Nieżyjący już Elliott Smith był bez wątpienia jednym z największych piosenkarzy i autorów tekstów swojego pokolenia. Sława ostatecznie go złamała, a artysta przez cały czas miał ataki z nadmiernym piciem. Pewnej nocy Smith wykonał najpiękniejszy set, jaki kiedykolwiek słyszałeś. Następnie zagrał ostatnie trzy piosenki i ze łzami w oczach wybiegł ze sceny, na wpół pijany. Niezwykle utalentowany pieśniarz miał swoje demony.

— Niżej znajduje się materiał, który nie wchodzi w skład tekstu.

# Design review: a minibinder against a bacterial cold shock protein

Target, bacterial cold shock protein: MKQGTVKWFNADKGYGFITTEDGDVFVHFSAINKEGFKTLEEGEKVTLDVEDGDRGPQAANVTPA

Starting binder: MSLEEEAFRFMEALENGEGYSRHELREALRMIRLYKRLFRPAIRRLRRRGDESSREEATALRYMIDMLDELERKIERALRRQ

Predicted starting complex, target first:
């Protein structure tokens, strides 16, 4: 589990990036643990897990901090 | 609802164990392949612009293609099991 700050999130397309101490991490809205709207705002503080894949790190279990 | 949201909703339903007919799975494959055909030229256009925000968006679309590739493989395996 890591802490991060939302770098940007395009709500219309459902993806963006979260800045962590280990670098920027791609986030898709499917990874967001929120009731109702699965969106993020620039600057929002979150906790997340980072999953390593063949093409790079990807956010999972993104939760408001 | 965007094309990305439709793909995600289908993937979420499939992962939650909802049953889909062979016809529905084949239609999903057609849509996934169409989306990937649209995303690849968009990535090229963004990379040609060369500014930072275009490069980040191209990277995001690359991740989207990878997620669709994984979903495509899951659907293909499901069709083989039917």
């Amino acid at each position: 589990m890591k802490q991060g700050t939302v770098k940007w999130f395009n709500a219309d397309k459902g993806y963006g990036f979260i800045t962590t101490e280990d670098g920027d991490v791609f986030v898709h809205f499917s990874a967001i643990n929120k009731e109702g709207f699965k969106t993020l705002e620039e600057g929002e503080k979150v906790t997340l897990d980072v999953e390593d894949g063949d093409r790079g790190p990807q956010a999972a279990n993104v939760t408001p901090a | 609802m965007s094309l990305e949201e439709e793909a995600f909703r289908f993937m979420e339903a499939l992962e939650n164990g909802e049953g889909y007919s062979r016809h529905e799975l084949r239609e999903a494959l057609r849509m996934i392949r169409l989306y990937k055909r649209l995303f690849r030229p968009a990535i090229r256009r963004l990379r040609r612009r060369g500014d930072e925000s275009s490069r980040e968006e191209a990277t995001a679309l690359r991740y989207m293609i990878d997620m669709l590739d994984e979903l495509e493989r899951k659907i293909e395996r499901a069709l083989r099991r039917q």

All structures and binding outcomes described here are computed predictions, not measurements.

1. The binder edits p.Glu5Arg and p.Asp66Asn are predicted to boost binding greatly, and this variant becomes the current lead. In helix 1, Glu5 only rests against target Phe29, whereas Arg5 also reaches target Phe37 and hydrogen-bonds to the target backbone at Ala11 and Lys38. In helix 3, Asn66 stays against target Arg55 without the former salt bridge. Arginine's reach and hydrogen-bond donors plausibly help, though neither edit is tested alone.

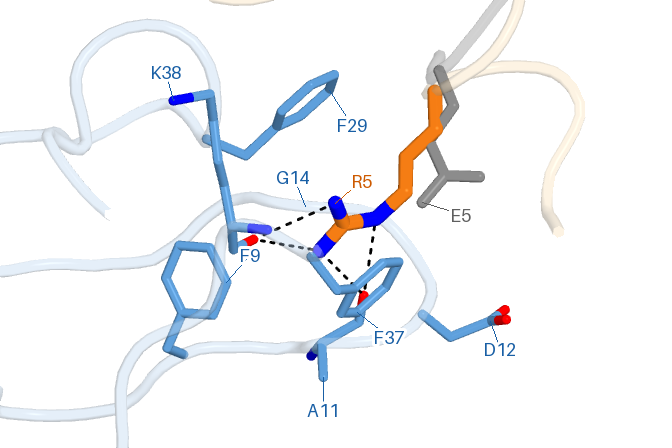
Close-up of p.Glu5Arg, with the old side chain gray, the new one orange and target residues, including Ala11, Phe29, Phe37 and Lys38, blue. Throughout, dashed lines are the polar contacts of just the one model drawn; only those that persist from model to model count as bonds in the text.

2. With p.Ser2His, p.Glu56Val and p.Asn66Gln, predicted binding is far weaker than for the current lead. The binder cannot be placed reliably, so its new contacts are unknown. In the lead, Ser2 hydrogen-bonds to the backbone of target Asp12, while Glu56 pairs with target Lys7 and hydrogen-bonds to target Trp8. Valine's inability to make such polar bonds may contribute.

„Between the Bars” jest najlepszym przykładem, dotykającym eskapizmu i zasłony, jaką może zapewnić dobry giętarz („napij się ze mną teraz i zapomnij o presji dni, rób to, co mówię”). W bolesnym hołdzie dla swego rodzaju Portland (zwłaszcza Old Portland, gdzie mieszkał przez wiele lat), Smith wspomina pijanego waltornistę jako część parady. To spektakl, który wydaje mu się zabawny, ale także boleśnie znajomy, a dwie postacie stają się jednym, gdy boleśnie piękna piosenka dobiega końca.

Dzieci zimnej wojny

Na najlepszym albumie zespołu z Long Beach, Robbers & Cowards, Cold War Kids opowiada upojną historię o utworze „We Used to Vacation”. To otrzeźwiająca opowieść o alkoholizmie i sosie jeździeckim jako boi, próbując być szlachetnym człowiekiem rodzinnym. To amerykańska opowieść, którą każdy z rodziną i dostępem do minibaru może zrozumieć, opowiedziana przez fantastyczny indie-rock.

Srebrni Żydzi

Choć można go było zacytować, David Berman ze Srebrnych Żydów miał tendencję do nadużywania jakiegoś rodzaju alkoholu. Gin i piwo przenikały do jego tekstów, poetycko wyjaśniając próby i udręki życia w Ameryce. Napój stał w pobliżu, od „Horseleg Swastyka” do „Rady dla absolwenta”. „Twój trzeci drink sprowadzi cię na manowce” - ostrzegł w drugiej piosence, chociaż wszyscy tam byliśmy. „Wędrując zaułkami świata”.

Jeff Buckley

Podziękowania dla wielkiego NinSimone za podniesienie jakości piosenki i dla Jeffa Buckleya za jej uwiecznienie. „Wino bzu” to romantyczne spojrzenie na wino i nietrzeźwość, podróż w kontakcie z drzewem owocowym i sam proces produkcji wina. „Wino z bzu jest słodkie i mocne, jak moja miłość” - śpiewa. „Wino liliowe, czuję się niepewnie, jak moja miłość”. Znakomity.

George Thorogood

Boogie-rocker George Thorogood lubi wielozadaniowość. Jego klasyczny „Jeden burbon, jedna szkocka, jedno piwo” to lżejsze spojrzenie na naprawdę zły dzień. Siedzi przy barze, delektując się mnóstwem napojów i zapominając o kłopotach z pracą i współmałżonkiem. „Wysoki człowieku Gonnget posłuchaj mnie” - mówi. „Jeden drink to za mało, lepiej zrób to trzy. Chcę się upić, wyjaśnię to naprawdę. Chcę jednego bourbona, jednej szkockiej i jednego piwa”.

Kocia moc

Krzyki do gorzałki to nie tylko gra smutnego człowieka. Chan Marshall, AKCat Power, miał intymny związek z tym materiałem, wykorzystując go jako mechanizm radzenia sobie z depresją, której doświadczyła kilka lat temu. „Lived in Bars” z niesamowitej płyty The Greatest oddaje to wszystko. „Mieszkaliśmy w barach i tańczyliśmy na stołach” - śpiewa. „Hotele, pociągi, statki, które pływają, pływamy z rekinami i latamy samolotami w powietrzu”.